## Extracted data entries

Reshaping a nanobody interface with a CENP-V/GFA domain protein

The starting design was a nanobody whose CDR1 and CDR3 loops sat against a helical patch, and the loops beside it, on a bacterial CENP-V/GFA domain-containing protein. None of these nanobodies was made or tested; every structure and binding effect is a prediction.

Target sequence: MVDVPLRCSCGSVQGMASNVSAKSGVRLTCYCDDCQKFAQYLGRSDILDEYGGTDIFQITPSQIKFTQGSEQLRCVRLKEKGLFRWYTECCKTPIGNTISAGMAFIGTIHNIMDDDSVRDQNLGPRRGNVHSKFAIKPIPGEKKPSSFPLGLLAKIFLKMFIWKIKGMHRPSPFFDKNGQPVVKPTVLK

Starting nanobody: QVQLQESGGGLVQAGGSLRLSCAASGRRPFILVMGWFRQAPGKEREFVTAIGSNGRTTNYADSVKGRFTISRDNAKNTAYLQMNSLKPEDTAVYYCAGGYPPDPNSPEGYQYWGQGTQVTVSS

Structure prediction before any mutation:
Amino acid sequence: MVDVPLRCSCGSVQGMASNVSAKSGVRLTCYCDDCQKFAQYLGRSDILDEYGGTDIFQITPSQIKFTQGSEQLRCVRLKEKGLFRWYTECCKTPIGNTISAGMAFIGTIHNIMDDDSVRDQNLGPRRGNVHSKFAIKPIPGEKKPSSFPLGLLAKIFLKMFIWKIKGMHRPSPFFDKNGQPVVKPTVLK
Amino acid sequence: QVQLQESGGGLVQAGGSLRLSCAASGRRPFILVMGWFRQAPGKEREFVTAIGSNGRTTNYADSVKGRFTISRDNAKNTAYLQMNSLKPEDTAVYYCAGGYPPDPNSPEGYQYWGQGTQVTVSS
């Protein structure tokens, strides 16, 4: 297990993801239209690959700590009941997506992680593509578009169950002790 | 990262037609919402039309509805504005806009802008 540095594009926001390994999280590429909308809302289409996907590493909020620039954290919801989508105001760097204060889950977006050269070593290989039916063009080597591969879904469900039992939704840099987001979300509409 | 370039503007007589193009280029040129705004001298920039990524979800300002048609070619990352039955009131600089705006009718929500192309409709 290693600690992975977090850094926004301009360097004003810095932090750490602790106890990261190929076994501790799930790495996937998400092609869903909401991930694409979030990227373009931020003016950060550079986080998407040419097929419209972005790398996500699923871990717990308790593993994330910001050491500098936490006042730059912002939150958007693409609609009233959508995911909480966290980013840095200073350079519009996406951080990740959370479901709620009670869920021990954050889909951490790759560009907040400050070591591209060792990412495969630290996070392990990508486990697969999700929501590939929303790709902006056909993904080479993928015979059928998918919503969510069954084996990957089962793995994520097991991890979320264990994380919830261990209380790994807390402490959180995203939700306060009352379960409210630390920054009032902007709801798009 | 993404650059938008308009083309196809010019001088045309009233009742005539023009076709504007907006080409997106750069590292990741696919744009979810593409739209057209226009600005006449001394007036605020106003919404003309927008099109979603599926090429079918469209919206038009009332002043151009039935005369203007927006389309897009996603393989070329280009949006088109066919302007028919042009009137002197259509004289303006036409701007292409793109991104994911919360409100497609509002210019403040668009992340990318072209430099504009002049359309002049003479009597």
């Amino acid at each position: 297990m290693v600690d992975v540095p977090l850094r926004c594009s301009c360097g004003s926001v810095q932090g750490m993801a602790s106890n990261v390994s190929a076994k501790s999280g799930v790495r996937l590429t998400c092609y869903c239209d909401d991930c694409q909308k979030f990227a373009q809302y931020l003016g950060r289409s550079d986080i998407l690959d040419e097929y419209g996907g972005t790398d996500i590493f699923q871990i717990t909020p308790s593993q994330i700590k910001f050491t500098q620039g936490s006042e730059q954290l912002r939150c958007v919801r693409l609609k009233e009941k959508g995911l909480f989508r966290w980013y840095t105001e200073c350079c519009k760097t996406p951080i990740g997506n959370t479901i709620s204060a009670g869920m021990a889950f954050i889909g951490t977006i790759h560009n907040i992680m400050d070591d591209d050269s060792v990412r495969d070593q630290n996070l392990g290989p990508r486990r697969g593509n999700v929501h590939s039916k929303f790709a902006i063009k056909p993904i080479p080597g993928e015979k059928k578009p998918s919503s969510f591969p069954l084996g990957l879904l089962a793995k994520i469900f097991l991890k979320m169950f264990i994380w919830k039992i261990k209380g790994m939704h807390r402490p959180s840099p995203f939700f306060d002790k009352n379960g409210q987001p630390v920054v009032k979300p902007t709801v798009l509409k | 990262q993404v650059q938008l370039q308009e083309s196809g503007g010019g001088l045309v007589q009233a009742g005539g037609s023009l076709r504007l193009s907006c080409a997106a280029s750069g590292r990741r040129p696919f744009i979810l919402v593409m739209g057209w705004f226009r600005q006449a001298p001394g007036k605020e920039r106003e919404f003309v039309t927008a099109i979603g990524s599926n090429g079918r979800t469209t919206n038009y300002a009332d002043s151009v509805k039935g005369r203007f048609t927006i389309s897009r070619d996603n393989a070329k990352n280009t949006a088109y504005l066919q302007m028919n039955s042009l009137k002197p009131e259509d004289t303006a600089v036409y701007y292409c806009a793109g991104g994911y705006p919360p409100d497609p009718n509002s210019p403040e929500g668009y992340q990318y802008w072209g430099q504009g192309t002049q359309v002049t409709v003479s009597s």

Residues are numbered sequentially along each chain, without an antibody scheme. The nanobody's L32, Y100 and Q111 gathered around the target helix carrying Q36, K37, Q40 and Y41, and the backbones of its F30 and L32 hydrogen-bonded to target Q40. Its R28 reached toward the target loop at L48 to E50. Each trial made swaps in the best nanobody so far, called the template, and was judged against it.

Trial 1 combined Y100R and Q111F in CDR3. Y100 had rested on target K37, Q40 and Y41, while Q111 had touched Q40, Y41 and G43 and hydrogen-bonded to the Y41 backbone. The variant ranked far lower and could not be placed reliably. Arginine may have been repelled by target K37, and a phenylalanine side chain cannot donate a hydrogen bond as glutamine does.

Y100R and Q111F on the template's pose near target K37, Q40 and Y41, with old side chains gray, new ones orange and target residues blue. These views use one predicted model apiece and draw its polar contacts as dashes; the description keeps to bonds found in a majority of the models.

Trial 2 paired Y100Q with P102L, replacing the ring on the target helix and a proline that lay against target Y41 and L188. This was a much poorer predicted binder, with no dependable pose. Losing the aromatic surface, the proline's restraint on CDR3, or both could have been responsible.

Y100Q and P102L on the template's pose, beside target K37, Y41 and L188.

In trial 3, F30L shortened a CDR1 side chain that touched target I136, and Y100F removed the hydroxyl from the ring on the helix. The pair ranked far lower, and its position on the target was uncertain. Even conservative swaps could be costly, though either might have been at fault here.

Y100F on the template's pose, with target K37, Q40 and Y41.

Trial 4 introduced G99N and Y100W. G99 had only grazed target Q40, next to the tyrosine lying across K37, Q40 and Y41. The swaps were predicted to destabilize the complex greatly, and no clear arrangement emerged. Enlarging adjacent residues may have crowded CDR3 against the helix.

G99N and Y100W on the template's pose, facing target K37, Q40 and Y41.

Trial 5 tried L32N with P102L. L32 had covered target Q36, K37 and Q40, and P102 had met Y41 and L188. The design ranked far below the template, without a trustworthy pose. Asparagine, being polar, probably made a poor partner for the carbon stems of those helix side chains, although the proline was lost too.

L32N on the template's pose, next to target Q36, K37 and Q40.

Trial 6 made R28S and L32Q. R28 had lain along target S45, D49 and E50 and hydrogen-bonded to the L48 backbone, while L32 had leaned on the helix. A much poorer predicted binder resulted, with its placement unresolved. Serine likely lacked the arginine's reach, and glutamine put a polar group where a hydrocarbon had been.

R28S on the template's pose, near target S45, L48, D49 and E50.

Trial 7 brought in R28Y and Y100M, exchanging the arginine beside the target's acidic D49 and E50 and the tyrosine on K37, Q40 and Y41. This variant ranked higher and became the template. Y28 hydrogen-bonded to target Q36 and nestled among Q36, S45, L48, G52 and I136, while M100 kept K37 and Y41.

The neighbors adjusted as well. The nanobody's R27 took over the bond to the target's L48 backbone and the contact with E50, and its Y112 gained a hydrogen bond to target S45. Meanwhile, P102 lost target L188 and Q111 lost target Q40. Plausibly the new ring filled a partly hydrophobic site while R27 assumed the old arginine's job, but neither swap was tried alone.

## Problem statement
Find the lines above with the word "made". Copy them out.

## Response below
The starting design was a nanobody whose CDR1 and CDR3 loops sat against a helical patch, and the loops beside it, on a bacterial CENP-V/GFA domain-containing protein. None of these nanobodies was made or tested; every structure and binding effect is a prediction.
Residues are numbered sequentially along each chain, without an antibody scheme. The nanobody's L32, Y100 and Q111 gathered around the target helix carrying Q36, K37, Q40 and Y41, and the backbones of its F30 and L32 hydrogen-bonded to target Q40. Its R28 reached toward the target loop at L48 to E50. Each trial made swaps in the best nanobody so far, called the template, and was judged against it.
Trial 5 tried L32N with P102L. L32 had covered target Q36, K37 and Q40, and P102 had met Y41 and L188. The design ranked far below the template, without a trustworthy pose. Asparagine, being polar, probably made a poor partner for the carbon stems of those helix side chains, although the proline was lost too.
Trial 6 made R28S and L32Q. R28 had lain along target S45, D49 and E50 and hydrogen-bonded to the L48 backbone, while L32 had leaned on the helix. A much poorer predicted binder resulted, with its placement unresolved. Serine likely lacked the arginine's reach, and glutamine put a polar group where a hydrocarbon had been.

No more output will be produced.